• [Task requirements]:
Keep only the lines from the start of the data through the line containing "Numbering ran sequentially", and output them exactly.

• [Records supplied]:
╔══

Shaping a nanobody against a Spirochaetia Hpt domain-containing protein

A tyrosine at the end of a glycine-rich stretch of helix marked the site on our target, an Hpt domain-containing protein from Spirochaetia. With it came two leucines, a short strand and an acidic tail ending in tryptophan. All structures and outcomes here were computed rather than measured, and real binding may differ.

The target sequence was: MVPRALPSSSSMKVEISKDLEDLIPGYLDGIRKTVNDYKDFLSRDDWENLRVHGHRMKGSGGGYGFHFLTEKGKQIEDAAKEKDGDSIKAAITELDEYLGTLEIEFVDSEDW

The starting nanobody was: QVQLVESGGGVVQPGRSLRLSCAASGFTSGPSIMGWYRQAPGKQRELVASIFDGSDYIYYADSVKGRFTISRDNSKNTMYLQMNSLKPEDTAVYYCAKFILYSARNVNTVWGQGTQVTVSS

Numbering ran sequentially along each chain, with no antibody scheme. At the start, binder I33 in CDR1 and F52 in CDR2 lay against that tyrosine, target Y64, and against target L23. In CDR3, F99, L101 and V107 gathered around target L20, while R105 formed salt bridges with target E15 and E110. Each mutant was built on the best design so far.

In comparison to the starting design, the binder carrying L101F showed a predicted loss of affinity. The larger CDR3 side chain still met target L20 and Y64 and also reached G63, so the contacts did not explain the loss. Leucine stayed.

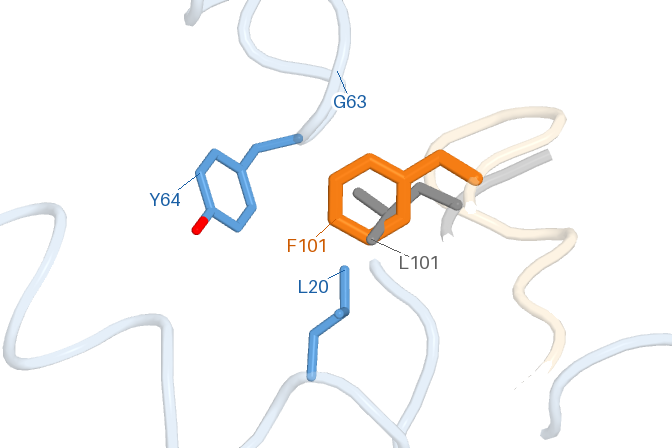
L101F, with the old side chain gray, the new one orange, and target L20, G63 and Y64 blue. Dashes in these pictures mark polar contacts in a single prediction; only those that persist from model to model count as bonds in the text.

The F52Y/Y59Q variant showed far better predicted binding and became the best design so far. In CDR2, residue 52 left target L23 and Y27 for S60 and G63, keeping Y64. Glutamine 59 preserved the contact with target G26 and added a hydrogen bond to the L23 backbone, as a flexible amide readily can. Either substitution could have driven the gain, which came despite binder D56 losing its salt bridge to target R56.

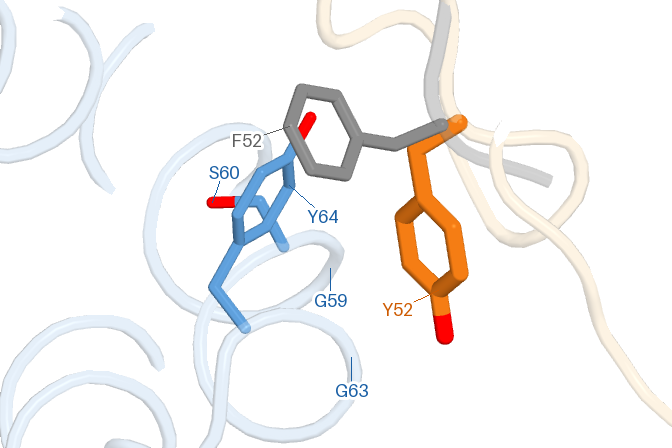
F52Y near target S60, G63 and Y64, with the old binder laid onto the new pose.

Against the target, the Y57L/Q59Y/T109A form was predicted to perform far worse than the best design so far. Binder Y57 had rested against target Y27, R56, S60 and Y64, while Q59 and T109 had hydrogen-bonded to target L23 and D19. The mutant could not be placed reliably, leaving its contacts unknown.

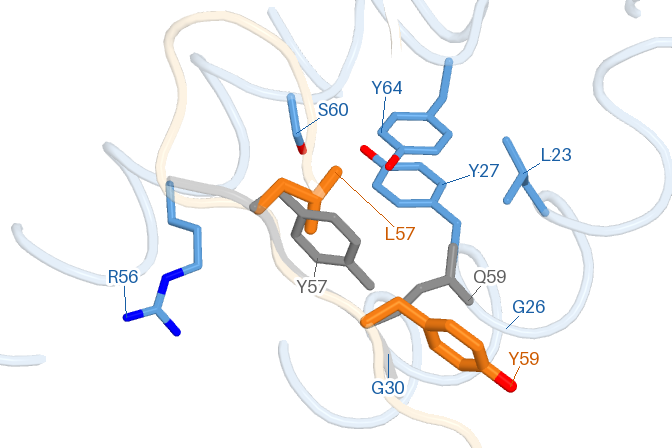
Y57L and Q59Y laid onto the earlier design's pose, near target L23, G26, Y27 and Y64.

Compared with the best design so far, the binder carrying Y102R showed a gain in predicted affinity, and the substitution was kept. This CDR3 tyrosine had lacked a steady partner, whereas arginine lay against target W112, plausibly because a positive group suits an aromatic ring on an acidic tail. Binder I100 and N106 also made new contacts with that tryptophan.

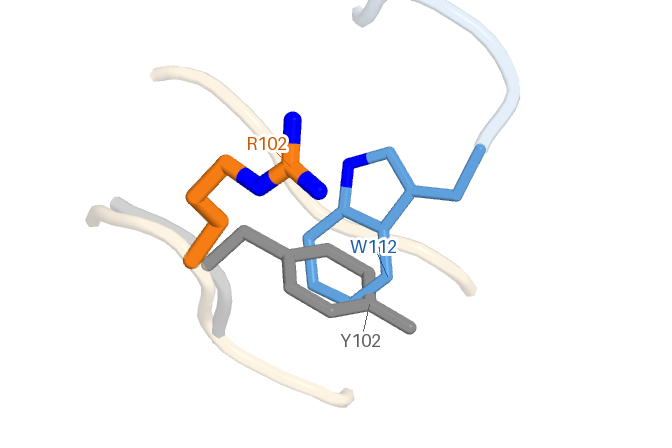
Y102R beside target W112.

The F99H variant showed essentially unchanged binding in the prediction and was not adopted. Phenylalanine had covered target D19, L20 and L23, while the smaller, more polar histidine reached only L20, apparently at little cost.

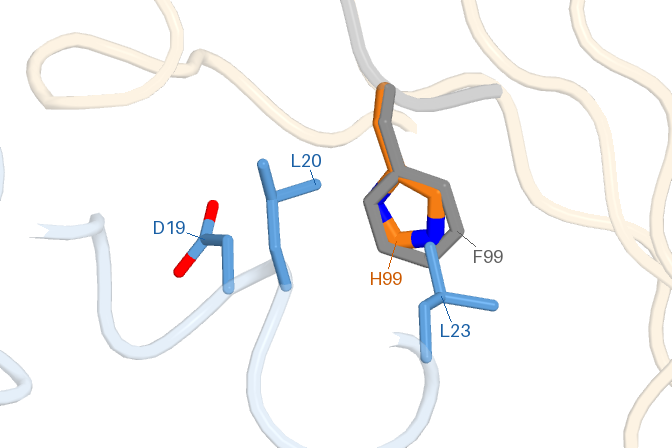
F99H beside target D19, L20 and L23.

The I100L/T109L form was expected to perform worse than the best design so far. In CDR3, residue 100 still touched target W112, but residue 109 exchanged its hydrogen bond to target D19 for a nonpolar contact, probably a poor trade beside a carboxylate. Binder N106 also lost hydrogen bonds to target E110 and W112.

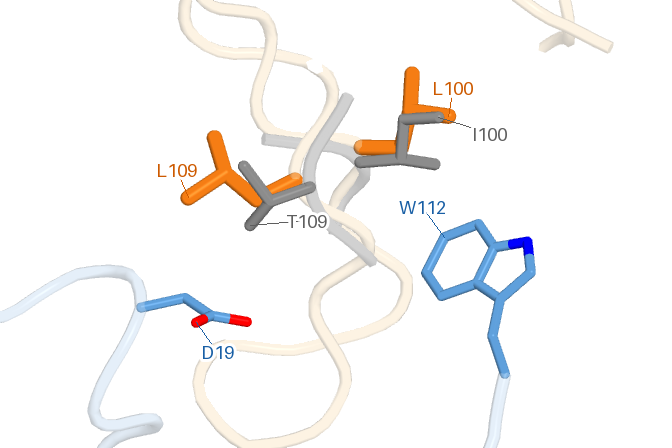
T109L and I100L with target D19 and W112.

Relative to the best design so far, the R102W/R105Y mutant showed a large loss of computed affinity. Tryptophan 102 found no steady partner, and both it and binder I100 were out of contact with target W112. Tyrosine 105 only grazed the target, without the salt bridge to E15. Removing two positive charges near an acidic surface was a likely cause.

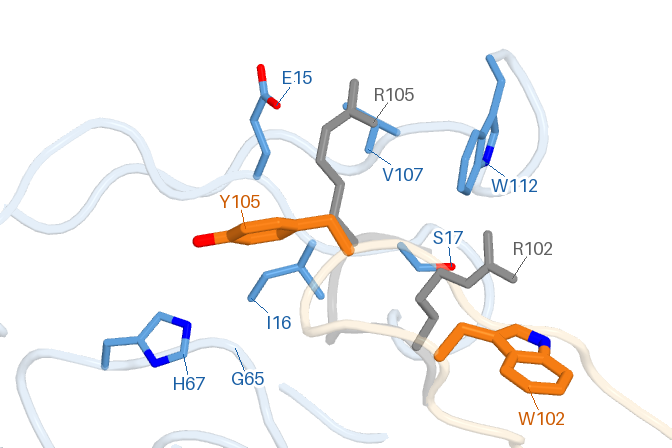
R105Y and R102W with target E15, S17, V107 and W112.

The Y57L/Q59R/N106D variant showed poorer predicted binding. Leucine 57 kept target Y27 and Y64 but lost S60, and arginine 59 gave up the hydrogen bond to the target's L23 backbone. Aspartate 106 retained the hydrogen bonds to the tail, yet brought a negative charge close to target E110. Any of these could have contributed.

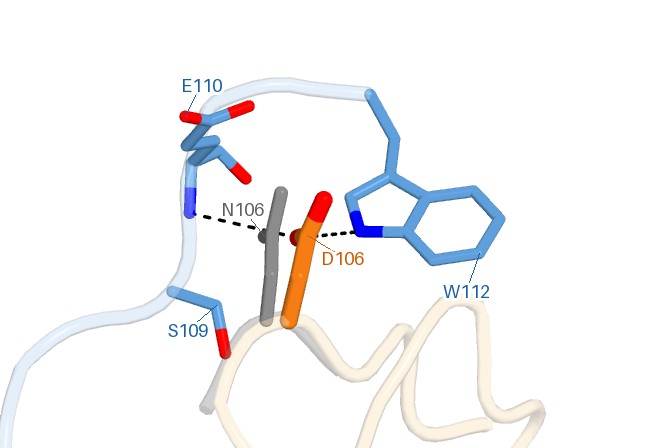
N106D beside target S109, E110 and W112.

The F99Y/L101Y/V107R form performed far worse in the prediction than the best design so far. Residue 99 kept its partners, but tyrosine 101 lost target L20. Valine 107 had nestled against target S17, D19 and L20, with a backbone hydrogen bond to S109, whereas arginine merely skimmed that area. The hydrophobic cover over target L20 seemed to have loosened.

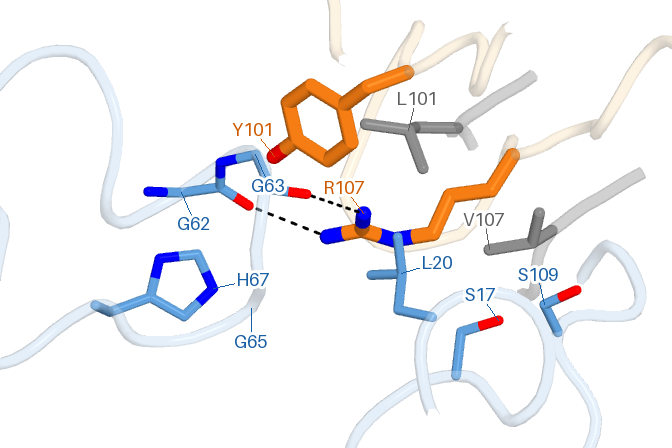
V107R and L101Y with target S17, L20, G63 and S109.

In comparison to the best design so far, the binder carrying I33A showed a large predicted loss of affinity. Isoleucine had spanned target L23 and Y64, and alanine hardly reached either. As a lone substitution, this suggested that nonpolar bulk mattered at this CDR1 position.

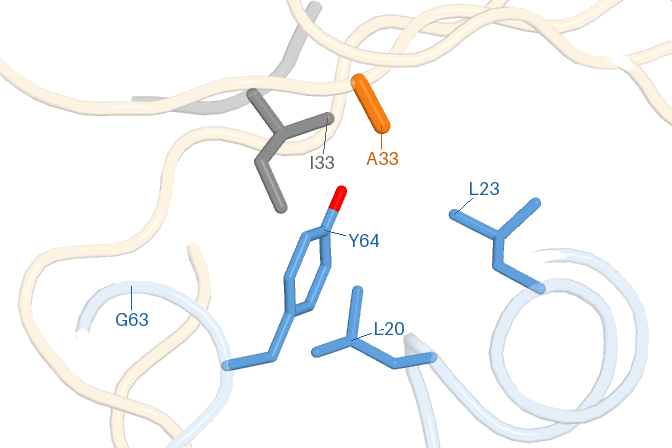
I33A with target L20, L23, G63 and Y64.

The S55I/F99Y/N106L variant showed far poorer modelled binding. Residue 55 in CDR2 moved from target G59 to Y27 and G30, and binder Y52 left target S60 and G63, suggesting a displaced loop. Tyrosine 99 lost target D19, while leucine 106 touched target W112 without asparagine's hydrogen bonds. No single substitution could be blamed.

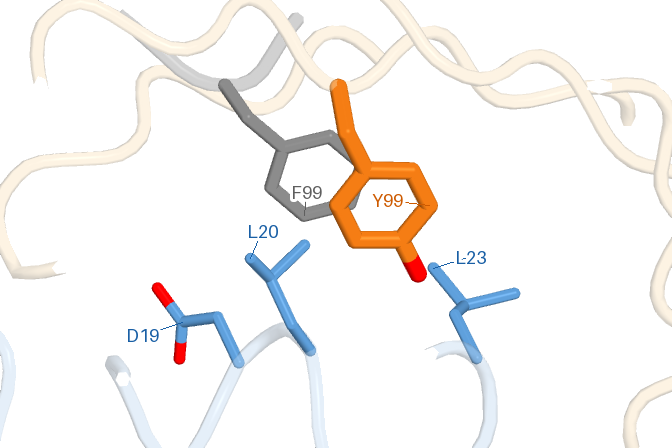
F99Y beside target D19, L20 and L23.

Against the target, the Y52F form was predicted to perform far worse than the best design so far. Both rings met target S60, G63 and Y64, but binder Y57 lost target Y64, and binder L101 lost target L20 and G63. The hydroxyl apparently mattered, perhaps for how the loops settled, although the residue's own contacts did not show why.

╚══

• [Task answer]:
Shaping a nanobody against a Spirochaetia Hpt domain-containing protein

A tyrosine at the end of a glycine-rich stretch of helix marked the site on our target, an Hpt domain-containing protein from Spirochaetia. With it came two leucines, a short strand and an acidic tail ending in tryptophan. All structures and outcomes here were computed rather than measured, and real binding may differ.

The target sequence was: MVPRALPSSSSMKVEISKDLEDLIPGYLDGIRKTVNDYKDFLSRDDWENLRVHGHRMKGSGGGYGFHFLTEKGKQIEDAAKEKDGDSIKAAITELDEYLGTLEIEFVDSEDW

The starting nanobody was: QVQLVESGGGVVQPGRSLRLSCAASGFTSGPSIMGWYRQAPGKQRELVASIFDGSDYIYYADSVKGRFTISRDNSKNTMYLQMNSLKPEDTAVYYCAKFILYSARNVNTVWGQGTQVTVSS

Numbering ran sequentially along each chain, with no antibody scheme. At the start, binder I33 in CDR1 and F52 in CDR2 lay against that tyrosine, target Y64, and against target L23. In CDR3, F99, L101 and V107 gathered around target L20, while R105 formed salt bridges with target E15 and E110. Each mutant was built on the best design so far.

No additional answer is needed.